Однако на этом пути была серьезная помеха: мадам Бланк, Мошкина жена. Мирьям не разделяла отвращения своего мужа ко всему еврейскому, как позже оправдывался сам Мошко, и всячески препятствовала его обращению к православной религии. Мошко решил, что все те надежды, которые ему не удалось осуществить в отношении самого себя, он поможет осуществить своим сыновьям. Мошко предпринял ряд смелых шагов, на которые мало кто из евреев решался в то время. У Мошко было два сына: Абель и Израиль. Он не стал подыскивать для них еврейскую школу и не нанял им частного учителя. Вместо этого он записал их во вновь открытое поветовое училище. Для евреев Староконстантинова и Житомира, знавших Бланков, это был открытый вызов. Новооснованные государственные школы были предназначены для христианского населения, в них преподавался Закон Божий, и в них записывались в подавляющем большинстве своем ученики православного исповедания. Евреи же начали записывать детей в государственные школы только 30–40 лет спустя и при совершенно других исторических обстоятельствах.

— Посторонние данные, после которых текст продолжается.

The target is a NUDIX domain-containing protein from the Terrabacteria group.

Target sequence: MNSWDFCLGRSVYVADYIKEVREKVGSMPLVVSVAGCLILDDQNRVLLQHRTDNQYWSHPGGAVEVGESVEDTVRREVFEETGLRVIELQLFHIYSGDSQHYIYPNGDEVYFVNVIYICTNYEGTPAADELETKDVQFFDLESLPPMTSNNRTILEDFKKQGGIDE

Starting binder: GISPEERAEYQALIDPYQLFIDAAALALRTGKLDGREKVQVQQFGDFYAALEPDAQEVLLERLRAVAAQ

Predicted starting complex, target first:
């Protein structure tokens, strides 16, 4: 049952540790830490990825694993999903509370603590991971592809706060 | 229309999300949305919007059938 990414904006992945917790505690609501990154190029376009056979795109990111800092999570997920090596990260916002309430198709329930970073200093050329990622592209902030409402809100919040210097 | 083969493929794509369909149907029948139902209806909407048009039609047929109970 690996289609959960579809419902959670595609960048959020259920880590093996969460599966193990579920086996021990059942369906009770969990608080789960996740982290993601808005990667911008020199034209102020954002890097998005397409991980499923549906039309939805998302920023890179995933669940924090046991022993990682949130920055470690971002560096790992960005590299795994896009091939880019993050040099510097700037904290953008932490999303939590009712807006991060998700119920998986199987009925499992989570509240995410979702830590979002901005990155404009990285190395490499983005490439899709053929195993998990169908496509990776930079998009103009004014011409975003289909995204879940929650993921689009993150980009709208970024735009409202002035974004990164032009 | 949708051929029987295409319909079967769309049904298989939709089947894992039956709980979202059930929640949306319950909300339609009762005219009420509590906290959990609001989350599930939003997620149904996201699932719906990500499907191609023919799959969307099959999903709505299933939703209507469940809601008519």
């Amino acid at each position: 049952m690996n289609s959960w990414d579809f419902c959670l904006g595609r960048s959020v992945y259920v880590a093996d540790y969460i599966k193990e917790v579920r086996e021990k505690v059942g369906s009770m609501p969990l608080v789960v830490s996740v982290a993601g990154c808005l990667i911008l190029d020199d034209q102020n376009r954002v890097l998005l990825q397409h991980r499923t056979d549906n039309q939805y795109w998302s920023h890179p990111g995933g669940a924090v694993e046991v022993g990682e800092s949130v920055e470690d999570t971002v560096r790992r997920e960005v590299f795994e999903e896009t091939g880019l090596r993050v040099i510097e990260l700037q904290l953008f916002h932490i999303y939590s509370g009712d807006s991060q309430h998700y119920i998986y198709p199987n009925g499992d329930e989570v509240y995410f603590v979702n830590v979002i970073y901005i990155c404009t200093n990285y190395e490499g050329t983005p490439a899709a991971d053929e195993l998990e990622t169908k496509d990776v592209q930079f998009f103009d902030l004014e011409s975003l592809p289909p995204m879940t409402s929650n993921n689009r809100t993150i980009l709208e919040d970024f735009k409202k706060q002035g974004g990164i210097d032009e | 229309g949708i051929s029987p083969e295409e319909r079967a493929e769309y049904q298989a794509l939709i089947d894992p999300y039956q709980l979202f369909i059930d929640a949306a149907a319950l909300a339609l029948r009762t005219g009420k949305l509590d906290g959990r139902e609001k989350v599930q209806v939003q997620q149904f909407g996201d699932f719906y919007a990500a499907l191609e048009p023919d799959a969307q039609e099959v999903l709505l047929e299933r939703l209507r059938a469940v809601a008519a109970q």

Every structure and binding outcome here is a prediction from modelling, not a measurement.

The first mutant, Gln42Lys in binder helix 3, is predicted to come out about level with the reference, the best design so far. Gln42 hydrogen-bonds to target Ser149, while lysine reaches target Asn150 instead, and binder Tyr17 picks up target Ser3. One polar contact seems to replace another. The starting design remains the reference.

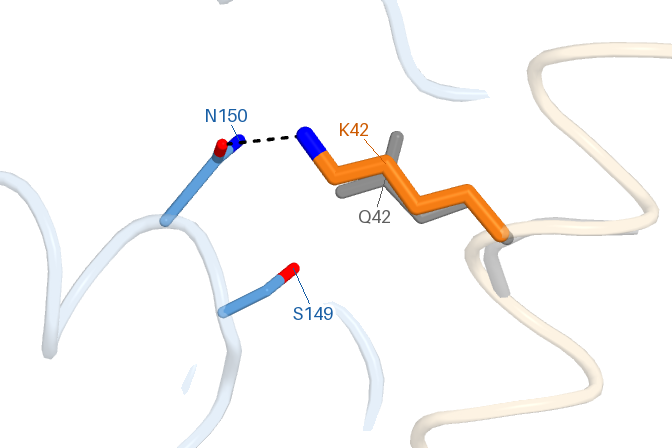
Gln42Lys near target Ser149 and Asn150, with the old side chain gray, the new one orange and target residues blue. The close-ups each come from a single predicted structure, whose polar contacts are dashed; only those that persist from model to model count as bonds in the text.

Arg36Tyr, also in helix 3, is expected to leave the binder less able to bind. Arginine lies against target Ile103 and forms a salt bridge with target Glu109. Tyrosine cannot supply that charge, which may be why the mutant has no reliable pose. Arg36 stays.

Мошко конфликтовал не только со своей общиной, но и со своей родней. С сыновьями он рассорился. Абель, старший сын, в ноябре 1816 г. женился на некоей Малке Потце (очень сомнительно, что это взаправдашняя фамилия, слишком неприлично она звучит на идише). Некоторое время спустя после женитьбы Мошко как-то зашел домой к сыну. Абеля не было, но Малка была дома. Она мягко напомнила тестю, что тот обещал сыну денег в связи с женитьбой и до сих пор не дал. Мошко ответил в обычной для него хамской манере. Малка ответила тем же. Последовала ссора. Услышав крики, сбежались любопытствующие соседи. Вернулся домой и Абель. Пока Мошко распекал Малку, кто-то сзади его стукнул. Какой-то еврей, старьевщик, указал на Абеля. Мошко сгоряча подал на сына в суд за побои и отправил соответствующий донос губернатору: сына, естественно, арестовали. Через десять дней Мошко раскаялся в своем поступке, потребовал в очередном послании губернским властям отпустить сына из-под ареста и подал новое прошение прекратить дело, так как его сына, по заверению Мошко Бланка, оклеветали.[36]

35

CAHJP. НМ2/9480.2 (оригинал в ЦДIАУ, ф. 444, on. 1, од. зб. 118, «Беренштейн Давид Менделевич доносит о вывозимой за границу Сатановскими евреями российской серебряной монеты». 1824), арк. 150.

36

Цаплин В.В. О жизни семьи Бланков. С. 40–41; Абрамова О., Бородулина Г., Колоскова Т. Между правдой и истиной (Об истории спекуляций вокруг родословия В.И. Ленина). М: ГИМ, 1998. С. 116–118; М.Г. Штейн. Ульяновы и Ленины, С. 32–33.